Yesterday we wrote about how companies like Uber, Seamless, and Dominos are improving digital consumer experiences by allowing users to track their delivery in real time — and a similar model could certainly be applied to brick and mortar experiences. Starbucks has systems in place intended to streamline ordering in high traffic stores, but peak hours customers still end up repeating their order to several baristas, waiting in the crowded service area, and feeling unsure how long it will be until they get their drink.

Considering 10 million customers are already using the Starbucks mobile app for in-store purchases — to the tune of 5 million total mobile transactions every week — it’s surprising Starbucks has not yet extended its mobile capabilities to in-store ordering. With just a few taps, Starbucks customers within range of a store could select a drink from their ‘Favorites’ list, place their order with a barista, pay, receive an estimated wait time, and watch in real-time as their drink is made. This would allow mobile customers to skip the line and walk straight to the service counter, thereby reducing in-store congestion, streamlining a disorganized process, and further personalizing consumer experiences. Supplementing mobile ordering with in-store kiosks could eliminate the need for cashiers altogether.

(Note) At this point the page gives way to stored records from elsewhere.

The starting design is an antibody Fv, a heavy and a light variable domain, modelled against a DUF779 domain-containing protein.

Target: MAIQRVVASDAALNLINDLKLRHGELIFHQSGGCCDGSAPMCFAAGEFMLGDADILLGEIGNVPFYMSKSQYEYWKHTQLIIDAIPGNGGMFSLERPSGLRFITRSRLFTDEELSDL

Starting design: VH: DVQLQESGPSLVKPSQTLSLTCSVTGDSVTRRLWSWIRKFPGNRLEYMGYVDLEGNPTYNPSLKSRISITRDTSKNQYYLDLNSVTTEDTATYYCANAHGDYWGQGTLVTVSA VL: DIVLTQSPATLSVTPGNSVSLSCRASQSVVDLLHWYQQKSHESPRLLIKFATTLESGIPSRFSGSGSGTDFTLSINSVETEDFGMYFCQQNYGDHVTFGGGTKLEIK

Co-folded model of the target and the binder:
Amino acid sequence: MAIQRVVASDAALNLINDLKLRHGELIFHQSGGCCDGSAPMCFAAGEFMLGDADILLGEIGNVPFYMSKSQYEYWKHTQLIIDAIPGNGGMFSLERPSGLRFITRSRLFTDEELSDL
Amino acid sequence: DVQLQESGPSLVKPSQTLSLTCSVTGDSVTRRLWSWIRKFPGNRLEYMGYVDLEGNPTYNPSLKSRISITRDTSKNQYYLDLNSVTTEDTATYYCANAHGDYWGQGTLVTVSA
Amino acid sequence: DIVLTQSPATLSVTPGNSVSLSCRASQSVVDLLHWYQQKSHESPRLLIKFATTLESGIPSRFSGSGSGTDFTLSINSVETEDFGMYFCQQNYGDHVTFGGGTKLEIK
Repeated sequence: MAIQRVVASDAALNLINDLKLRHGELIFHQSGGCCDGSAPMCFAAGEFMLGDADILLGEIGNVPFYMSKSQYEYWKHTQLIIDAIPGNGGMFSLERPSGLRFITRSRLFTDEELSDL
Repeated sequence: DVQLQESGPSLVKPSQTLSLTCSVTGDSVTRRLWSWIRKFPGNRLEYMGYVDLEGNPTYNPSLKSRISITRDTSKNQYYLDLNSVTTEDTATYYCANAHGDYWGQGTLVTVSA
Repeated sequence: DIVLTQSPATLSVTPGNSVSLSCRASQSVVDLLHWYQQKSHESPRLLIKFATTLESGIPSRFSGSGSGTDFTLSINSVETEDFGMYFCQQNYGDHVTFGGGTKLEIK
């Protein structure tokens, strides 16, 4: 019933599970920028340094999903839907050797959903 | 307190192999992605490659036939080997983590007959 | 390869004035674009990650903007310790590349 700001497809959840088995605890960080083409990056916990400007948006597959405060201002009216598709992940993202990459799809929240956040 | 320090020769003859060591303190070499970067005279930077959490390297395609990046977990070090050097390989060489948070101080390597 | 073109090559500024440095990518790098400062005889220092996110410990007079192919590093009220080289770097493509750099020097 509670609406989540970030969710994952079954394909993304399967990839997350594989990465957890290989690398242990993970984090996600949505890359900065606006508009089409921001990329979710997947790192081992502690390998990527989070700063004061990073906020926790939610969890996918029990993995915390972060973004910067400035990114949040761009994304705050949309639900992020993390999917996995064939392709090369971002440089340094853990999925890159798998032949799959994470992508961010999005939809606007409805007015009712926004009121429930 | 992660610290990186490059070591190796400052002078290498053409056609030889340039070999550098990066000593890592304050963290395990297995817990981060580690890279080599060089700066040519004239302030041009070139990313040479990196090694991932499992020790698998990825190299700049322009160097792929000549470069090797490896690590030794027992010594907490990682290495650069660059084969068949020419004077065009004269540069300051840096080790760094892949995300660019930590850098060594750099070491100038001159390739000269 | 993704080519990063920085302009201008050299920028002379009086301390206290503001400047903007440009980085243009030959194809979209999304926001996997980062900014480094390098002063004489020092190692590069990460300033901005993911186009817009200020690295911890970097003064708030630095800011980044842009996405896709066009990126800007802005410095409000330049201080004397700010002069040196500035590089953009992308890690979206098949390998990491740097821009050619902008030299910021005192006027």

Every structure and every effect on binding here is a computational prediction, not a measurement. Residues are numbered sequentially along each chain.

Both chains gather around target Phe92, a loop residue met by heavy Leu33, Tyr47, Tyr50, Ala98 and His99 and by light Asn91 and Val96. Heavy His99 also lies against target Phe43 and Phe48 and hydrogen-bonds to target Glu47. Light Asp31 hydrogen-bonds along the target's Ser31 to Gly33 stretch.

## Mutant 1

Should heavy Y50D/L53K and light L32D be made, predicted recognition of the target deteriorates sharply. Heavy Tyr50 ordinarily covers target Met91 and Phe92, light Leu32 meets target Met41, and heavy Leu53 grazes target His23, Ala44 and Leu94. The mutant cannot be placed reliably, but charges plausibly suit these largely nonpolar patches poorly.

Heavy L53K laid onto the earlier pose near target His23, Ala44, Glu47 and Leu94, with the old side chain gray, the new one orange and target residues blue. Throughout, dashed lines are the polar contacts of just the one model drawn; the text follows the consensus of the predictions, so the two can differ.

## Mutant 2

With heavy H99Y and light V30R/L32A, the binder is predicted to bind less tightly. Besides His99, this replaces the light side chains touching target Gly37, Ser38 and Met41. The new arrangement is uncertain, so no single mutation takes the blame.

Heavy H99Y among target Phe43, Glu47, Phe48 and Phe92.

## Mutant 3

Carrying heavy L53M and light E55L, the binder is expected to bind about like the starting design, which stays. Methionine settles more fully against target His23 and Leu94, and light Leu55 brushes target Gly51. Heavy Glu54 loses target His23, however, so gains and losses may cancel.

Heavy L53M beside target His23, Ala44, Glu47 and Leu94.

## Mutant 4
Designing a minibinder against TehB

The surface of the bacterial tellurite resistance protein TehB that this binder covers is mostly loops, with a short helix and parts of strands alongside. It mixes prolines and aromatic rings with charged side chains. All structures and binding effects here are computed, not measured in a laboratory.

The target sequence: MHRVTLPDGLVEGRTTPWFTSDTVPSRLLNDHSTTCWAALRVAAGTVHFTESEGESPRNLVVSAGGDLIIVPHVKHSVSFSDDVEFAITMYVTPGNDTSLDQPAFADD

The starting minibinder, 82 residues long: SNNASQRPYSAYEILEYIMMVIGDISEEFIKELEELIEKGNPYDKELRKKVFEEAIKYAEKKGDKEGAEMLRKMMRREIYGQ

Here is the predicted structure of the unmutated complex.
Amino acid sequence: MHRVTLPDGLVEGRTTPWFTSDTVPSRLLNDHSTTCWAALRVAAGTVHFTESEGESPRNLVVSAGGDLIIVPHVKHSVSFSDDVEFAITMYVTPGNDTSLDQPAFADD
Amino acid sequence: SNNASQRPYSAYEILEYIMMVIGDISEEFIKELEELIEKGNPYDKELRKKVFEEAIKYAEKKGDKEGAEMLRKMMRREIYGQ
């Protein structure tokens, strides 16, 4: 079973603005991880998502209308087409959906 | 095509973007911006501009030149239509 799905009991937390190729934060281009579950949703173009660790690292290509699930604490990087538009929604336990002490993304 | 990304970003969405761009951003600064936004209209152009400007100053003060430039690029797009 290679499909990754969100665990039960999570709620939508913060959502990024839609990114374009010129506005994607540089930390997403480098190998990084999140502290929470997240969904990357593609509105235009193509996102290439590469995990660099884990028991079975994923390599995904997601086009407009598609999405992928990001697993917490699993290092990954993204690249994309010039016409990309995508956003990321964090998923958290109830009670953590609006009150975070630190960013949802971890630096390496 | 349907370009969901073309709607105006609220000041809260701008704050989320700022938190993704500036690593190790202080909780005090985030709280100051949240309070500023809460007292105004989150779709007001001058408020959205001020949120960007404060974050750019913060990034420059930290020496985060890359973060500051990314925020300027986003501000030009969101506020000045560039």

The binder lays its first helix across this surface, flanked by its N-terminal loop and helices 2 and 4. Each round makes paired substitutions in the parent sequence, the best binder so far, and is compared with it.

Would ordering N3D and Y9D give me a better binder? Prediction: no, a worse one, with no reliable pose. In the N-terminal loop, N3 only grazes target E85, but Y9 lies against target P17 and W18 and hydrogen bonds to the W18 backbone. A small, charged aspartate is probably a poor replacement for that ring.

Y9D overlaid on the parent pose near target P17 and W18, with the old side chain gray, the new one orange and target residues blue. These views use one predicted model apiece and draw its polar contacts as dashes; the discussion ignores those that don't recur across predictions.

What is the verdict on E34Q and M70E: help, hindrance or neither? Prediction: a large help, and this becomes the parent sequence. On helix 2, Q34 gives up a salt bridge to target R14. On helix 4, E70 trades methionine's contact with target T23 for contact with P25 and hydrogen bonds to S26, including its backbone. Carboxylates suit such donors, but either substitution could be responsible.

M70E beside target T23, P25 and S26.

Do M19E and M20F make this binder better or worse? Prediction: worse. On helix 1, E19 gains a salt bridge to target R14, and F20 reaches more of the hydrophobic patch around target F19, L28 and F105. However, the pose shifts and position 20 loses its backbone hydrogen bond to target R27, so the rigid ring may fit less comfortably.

And the business case is clear: by implementing mobile ordering to accelerate service, Starbucks would clear out intimidating lines and see fewer people like me who walk out without buying.

Creating a seamless experience is not just about simplifying transactions: it’s optimizing every part of the cross-channel consumer journey. Even digital leaders like Starbucks should audit existing systems to identify analog interactions that are causing friction for their consumers. Addressing these pain points, either by extending existing digital strategies or developing new ones, should be a core focus for every business.